Por otro lado, el marco constructivista nos indica que “competencia es la capacidad para movilizar saberes en un contexto determinado, en la acción y con éxito, para satisfacer necesidades, atender situaciones, resolver problemas, tomar decisiones y/o lograr objetivos”, y dicha competencia, “[…] está fundada en conocimientos previamente existentes en el propio sujeto, y en segundo lugar, que tales conocimientos se ven movilizados a través de modelos pero a partir de la acción que los demanda a fin de que el sujeto se desempeñe eficazmente […]” (Pèrrenoud); lo anterior, como indica Carl R. Rogers, en una situación educativa que promueva más eficazmente un aprendizaje significativo “en la que las amenazas al sí mismo del estudiante se reducen a un mínimo, y en la que se facilite la percepción diferenciada del campo de la experiencia”. Todo ello, rechaza rotundamente la trivial limitación de cuestionar contenidos cualesquiera para evidenciar o medir un aprendizaje.
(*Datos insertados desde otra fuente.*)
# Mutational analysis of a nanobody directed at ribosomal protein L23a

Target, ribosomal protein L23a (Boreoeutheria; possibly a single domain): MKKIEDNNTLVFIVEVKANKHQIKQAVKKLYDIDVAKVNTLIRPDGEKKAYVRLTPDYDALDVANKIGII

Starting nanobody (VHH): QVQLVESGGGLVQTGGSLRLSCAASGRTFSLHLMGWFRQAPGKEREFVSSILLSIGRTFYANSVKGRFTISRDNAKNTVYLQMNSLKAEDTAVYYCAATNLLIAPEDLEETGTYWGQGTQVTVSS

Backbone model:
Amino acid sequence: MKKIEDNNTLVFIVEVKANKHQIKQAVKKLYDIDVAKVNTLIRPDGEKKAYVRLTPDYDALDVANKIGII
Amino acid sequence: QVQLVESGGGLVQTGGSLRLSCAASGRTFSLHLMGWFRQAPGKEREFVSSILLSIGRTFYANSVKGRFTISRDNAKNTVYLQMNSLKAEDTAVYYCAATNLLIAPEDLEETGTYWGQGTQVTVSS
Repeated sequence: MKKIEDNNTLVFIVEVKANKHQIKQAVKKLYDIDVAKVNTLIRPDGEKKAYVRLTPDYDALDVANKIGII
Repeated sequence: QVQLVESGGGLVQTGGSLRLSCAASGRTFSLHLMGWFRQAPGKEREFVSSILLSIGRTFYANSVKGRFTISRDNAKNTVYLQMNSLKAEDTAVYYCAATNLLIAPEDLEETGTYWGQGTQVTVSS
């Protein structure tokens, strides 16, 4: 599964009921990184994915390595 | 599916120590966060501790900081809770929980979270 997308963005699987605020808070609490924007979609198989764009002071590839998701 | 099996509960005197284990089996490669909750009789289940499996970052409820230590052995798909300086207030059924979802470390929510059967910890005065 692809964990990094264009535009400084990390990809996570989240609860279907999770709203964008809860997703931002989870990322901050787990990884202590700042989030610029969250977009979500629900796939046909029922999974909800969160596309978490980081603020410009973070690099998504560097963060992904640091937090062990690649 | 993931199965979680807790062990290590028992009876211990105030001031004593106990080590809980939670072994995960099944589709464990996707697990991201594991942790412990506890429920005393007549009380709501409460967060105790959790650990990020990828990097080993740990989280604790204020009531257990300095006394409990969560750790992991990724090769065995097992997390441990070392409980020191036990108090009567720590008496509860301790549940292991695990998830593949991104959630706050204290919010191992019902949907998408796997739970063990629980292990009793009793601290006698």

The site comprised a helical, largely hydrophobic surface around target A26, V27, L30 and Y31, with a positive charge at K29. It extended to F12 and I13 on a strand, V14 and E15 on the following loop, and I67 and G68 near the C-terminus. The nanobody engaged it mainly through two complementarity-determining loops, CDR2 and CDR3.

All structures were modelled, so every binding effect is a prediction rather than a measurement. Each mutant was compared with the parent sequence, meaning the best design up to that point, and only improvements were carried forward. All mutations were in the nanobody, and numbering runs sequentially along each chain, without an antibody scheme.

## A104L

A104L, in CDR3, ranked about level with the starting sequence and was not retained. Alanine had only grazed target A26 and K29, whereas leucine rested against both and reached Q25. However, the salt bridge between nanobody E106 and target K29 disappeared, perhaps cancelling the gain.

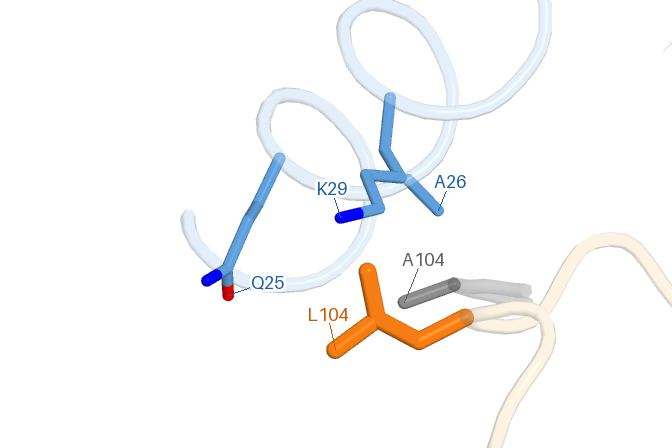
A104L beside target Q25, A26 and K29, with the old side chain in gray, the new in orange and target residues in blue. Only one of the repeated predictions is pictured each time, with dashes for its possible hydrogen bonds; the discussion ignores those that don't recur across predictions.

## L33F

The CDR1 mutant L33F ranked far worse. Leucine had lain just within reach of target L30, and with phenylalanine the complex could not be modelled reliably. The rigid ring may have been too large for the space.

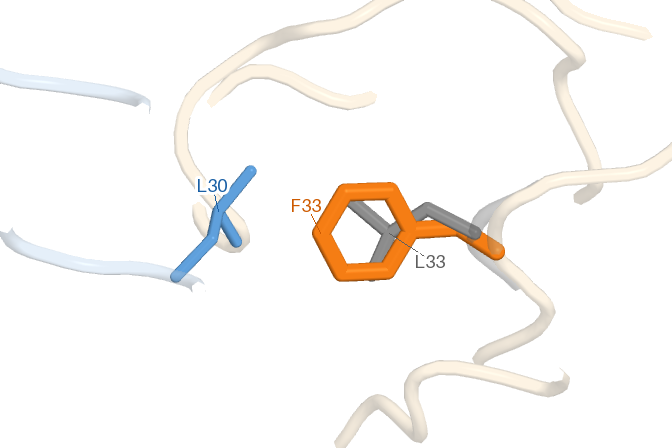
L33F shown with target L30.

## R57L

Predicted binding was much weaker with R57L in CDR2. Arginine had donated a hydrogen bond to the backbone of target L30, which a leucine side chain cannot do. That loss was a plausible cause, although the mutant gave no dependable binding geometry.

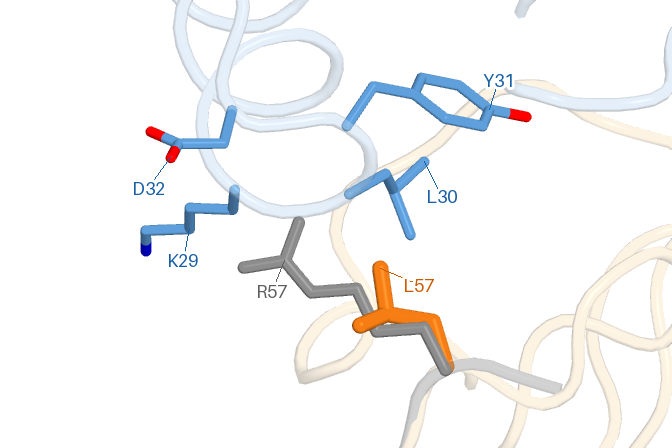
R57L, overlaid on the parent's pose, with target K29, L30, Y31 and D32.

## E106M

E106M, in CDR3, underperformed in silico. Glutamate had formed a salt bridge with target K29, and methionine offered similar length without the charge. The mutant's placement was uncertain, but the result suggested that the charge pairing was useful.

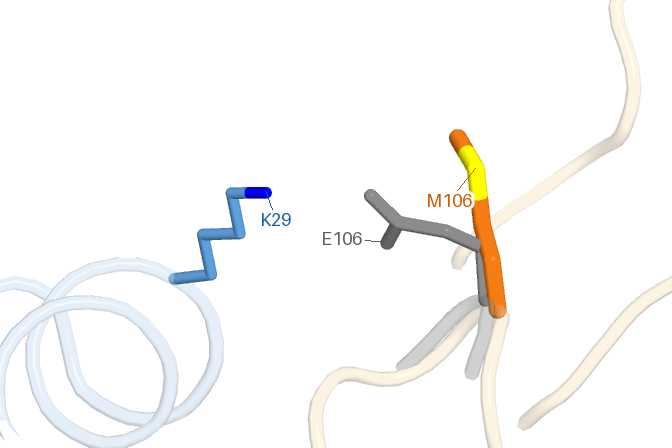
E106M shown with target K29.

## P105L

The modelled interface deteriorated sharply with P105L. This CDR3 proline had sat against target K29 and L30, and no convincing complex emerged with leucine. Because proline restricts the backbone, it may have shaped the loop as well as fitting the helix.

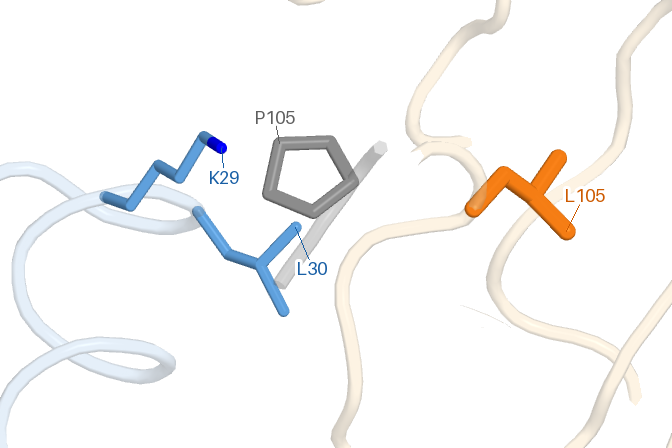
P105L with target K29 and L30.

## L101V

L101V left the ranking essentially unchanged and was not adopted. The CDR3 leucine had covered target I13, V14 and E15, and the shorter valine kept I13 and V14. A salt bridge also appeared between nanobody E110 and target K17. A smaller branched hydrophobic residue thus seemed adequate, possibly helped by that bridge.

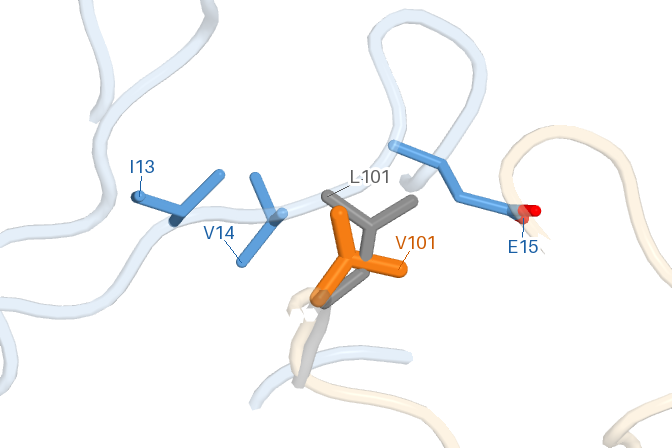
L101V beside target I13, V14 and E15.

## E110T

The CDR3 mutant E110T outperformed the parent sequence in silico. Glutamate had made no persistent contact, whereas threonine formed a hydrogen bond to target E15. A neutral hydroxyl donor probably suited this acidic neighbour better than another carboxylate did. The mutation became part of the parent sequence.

Dado lo anterior, los docentes requerimos acciones que movilicen la organización de los esquemas de los estudiantes, de acuerdo a la demanda de sus intereses. Difiero así, en lo que cita Vargas Beal, “[…] que sea poco o muy significativo un aprendizaje no depende del maestro, ni de las estrategias educativas, ni del programa, ni de la institución, sino del propio interés del estudiante que por lo demás no puede ser “sembrado” como tal por el maestro”… yo considero que los docentes, los programas, las instituciones educativas sí formamos parte estructural del proceso de aprendizaje de los educandos, pues si no fuera así, cualquier forma de observar y medir contenidos sería aplicable… y ya evidenciamos que no es así.